**TASK TO COMPLETE:**
Would you copy each line of the data below that has "lysine"?

Data extracted from a collection

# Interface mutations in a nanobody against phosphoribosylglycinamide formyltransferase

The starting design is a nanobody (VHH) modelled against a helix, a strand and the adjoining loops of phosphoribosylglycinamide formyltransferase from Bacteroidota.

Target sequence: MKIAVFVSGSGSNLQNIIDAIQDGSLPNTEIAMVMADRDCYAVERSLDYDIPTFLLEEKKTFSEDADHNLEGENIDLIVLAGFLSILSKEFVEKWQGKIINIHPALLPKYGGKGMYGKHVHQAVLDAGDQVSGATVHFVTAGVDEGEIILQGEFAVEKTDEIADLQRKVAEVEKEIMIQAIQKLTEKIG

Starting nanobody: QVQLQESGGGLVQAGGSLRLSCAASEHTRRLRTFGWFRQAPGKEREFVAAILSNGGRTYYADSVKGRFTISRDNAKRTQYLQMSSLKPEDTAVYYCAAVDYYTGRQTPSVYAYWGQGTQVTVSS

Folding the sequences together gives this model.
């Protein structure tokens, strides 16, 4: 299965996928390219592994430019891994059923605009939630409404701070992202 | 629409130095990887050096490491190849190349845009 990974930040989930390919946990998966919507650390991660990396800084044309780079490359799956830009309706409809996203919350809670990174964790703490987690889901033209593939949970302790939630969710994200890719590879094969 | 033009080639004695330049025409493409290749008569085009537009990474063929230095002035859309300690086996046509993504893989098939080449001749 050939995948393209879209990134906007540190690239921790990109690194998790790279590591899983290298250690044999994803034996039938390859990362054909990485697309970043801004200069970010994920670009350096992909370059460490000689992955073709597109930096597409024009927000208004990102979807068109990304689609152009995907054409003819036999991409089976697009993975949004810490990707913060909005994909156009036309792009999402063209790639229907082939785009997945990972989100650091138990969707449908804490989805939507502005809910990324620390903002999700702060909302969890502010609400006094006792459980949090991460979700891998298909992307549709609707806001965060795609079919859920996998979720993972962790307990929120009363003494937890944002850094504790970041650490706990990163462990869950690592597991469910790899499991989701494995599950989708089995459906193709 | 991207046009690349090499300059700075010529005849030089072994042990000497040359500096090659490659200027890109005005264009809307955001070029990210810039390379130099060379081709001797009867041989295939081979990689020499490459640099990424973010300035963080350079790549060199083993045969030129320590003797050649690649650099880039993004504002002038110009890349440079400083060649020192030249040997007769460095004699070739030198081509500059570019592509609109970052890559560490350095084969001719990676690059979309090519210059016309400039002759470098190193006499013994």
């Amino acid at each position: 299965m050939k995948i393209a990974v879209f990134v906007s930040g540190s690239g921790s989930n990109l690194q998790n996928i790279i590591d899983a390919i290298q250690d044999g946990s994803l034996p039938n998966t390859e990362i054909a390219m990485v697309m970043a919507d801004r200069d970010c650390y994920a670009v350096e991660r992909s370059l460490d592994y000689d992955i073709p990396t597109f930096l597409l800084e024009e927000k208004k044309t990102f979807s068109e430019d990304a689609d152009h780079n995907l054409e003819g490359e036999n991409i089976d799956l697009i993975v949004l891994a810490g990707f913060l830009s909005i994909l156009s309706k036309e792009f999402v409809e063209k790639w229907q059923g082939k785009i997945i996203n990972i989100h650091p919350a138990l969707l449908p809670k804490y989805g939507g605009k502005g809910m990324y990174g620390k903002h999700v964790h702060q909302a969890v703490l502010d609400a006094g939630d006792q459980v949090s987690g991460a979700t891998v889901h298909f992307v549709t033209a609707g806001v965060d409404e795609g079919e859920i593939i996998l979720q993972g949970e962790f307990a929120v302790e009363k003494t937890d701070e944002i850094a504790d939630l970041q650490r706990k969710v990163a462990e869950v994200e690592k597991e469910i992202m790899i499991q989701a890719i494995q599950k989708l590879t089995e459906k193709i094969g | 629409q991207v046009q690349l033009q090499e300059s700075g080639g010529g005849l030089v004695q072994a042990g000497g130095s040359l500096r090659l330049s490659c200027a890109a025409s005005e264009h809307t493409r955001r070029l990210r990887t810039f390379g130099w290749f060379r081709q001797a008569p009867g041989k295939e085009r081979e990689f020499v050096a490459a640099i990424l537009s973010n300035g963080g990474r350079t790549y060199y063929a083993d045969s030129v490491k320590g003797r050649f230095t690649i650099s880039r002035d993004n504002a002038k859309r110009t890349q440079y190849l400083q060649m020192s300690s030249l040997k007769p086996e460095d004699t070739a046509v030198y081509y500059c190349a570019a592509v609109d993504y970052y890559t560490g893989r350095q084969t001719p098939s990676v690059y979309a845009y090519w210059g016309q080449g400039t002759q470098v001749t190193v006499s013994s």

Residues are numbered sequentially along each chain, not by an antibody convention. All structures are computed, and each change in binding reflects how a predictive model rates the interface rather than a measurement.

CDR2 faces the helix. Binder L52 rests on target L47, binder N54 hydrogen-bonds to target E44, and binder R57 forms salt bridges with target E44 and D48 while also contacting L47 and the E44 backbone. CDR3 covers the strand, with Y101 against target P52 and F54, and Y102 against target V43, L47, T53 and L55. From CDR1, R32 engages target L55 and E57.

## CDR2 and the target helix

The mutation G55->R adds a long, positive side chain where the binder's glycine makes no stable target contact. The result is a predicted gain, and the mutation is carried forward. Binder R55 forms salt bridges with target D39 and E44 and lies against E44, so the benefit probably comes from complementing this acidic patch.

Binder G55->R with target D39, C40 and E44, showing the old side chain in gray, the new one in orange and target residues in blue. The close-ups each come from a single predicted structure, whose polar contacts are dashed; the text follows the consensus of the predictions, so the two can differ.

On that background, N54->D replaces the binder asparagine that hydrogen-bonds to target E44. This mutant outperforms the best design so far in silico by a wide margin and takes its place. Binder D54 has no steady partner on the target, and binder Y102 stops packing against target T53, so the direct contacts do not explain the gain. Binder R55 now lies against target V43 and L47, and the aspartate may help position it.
---
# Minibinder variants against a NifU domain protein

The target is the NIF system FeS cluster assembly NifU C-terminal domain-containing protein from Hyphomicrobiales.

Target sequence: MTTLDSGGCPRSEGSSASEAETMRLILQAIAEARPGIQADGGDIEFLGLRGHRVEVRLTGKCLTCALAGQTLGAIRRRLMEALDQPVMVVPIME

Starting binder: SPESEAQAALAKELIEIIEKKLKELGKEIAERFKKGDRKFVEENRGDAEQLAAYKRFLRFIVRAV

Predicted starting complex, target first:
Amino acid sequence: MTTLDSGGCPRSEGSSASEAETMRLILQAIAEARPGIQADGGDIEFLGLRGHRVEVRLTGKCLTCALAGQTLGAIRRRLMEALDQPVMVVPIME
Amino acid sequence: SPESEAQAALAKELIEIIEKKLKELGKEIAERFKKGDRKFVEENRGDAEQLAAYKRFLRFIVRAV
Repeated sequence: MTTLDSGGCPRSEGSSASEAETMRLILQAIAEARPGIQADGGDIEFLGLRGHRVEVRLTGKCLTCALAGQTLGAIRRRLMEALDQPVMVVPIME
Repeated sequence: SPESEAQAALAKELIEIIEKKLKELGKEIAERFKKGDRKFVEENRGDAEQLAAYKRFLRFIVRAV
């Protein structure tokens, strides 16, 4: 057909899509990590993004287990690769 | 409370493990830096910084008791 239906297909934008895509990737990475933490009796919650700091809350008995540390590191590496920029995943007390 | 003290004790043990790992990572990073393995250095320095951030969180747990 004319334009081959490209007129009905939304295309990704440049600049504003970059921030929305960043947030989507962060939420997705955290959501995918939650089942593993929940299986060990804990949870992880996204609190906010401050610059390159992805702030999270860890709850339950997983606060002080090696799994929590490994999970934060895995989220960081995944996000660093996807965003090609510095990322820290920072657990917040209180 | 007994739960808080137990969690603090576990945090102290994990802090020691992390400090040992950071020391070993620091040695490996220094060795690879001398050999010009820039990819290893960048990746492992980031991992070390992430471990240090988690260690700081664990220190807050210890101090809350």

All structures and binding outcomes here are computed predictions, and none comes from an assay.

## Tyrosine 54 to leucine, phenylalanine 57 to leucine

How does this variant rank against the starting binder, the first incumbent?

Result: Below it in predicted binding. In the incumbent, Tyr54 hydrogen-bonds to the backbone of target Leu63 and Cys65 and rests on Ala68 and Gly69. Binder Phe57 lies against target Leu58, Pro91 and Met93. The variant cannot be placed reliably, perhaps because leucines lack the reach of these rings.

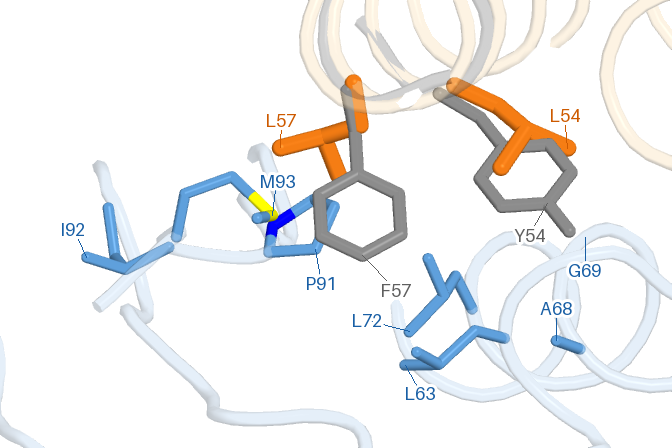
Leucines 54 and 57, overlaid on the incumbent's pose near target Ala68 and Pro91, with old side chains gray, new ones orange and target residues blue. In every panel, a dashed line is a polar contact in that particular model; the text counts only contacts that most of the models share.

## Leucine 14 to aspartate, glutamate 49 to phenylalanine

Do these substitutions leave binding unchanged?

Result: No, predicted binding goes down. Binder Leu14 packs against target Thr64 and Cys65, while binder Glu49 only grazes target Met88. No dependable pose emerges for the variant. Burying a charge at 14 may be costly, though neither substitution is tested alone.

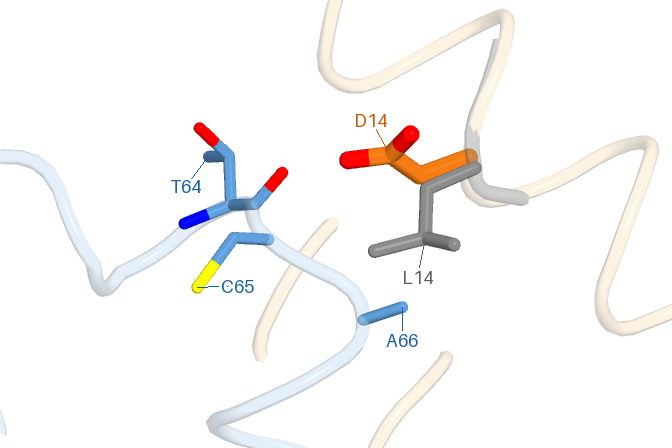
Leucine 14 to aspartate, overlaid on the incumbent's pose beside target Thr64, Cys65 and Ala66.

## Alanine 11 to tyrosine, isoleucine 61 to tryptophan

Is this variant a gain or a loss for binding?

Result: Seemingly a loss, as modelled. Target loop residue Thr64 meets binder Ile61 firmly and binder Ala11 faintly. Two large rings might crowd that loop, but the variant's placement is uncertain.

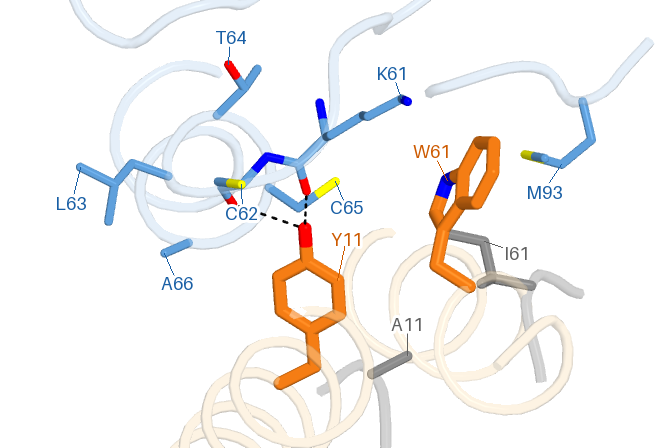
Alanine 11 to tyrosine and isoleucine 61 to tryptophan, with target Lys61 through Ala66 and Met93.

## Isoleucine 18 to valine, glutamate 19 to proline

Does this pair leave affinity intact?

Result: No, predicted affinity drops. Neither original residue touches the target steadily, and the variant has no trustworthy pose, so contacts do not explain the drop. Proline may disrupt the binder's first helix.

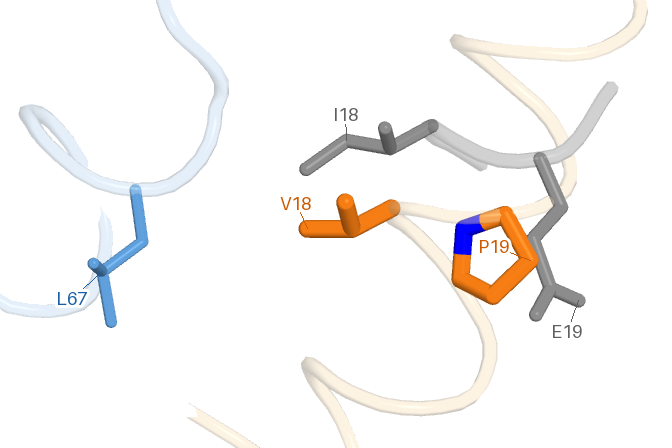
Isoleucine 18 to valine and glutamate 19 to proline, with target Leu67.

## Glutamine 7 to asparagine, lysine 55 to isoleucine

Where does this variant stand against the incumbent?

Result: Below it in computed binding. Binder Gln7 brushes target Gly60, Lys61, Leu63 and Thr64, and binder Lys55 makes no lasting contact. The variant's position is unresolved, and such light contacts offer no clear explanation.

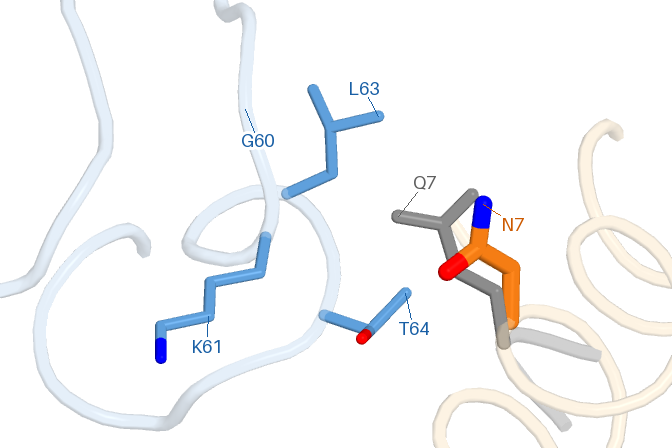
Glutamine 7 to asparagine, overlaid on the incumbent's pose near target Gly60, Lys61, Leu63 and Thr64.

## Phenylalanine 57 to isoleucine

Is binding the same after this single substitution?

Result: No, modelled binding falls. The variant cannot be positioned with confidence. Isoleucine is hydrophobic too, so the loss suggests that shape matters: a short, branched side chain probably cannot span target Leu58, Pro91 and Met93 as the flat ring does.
* * *
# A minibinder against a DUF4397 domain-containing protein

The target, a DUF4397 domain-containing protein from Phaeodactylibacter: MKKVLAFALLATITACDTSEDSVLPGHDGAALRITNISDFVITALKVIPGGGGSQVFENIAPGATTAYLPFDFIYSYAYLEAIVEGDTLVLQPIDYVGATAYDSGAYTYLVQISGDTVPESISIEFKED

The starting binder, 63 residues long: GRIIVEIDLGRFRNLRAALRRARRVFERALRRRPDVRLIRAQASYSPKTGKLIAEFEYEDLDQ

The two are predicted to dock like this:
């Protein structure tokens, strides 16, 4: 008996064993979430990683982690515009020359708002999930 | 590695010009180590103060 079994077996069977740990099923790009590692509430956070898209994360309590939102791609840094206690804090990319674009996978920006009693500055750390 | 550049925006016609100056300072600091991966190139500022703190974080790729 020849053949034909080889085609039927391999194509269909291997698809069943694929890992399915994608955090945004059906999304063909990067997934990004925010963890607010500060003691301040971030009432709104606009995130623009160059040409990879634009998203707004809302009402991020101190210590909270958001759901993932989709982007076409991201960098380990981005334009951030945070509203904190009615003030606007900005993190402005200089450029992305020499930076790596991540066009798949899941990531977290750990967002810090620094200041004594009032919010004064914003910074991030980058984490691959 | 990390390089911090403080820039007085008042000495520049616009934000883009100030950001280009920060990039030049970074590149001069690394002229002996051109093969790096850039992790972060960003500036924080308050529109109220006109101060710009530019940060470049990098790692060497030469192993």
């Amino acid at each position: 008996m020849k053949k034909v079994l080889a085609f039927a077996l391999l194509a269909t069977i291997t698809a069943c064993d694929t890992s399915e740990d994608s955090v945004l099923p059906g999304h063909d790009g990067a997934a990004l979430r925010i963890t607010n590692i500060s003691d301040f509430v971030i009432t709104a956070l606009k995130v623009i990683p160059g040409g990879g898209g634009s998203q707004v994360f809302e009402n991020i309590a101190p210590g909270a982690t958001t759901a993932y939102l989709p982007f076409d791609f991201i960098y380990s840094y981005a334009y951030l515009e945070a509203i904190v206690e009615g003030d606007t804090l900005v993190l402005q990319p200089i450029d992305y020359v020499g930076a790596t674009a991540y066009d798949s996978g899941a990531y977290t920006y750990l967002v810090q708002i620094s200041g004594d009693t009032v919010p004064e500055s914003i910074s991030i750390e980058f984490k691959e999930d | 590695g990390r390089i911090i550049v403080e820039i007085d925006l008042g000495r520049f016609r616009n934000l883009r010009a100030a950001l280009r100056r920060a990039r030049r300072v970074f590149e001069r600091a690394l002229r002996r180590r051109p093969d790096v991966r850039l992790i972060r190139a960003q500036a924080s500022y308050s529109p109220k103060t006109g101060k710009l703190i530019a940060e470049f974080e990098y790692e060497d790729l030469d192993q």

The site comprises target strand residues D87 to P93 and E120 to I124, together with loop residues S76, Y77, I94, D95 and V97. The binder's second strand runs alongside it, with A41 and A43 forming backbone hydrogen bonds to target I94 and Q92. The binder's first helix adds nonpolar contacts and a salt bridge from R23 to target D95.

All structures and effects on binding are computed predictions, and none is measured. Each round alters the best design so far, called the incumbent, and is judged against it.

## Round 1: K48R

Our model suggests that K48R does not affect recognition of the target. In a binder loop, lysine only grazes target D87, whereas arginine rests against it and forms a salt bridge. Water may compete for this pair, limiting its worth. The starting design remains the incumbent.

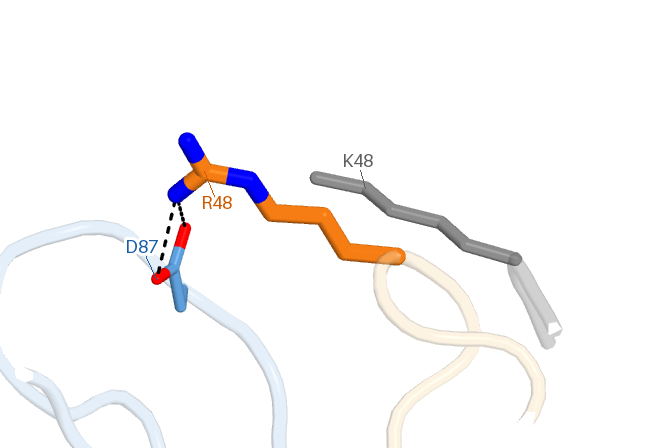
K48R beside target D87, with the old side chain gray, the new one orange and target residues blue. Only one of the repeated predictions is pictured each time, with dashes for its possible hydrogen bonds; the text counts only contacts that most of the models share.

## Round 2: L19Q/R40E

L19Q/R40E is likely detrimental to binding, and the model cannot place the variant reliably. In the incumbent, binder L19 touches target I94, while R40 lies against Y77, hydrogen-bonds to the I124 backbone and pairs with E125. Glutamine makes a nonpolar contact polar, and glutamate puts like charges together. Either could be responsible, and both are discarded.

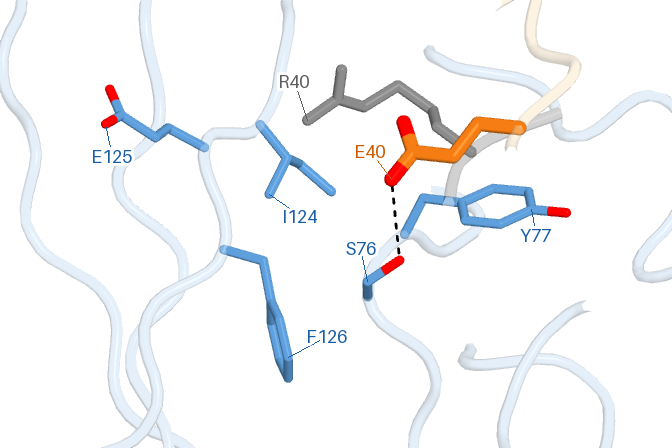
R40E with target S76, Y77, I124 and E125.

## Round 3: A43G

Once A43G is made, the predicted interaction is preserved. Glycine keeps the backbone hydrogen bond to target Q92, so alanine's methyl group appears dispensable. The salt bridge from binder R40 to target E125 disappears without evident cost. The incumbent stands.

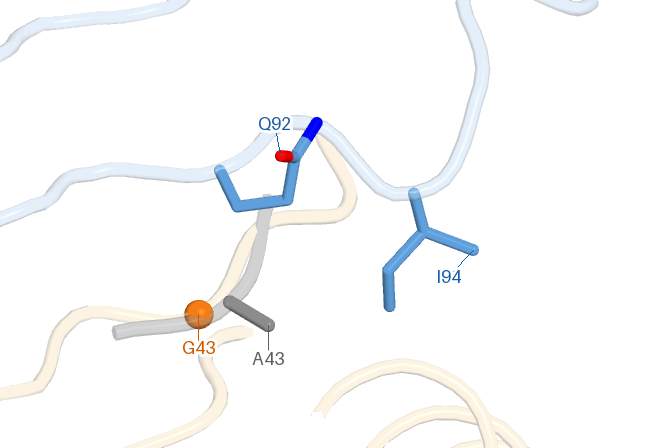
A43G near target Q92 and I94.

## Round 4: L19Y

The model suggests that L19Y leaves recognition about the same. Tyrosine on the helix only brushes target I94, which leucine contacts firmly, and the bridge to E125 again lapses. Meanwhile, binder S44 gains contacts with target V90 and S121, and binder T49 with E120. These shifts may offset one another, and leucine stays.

**RESULT OF THIS EXERCISE:**
## Glutamine 7 to asparagine, lysine 55 to isoleucine
Our model suggests that K48R does not affect recognition of the target. In a binder loop, lysine only grazes target D87, whereas arginine rests against it and forms a salt bridge. Water may compete for this pair, limiting its worth. The starting design remains the incumbent.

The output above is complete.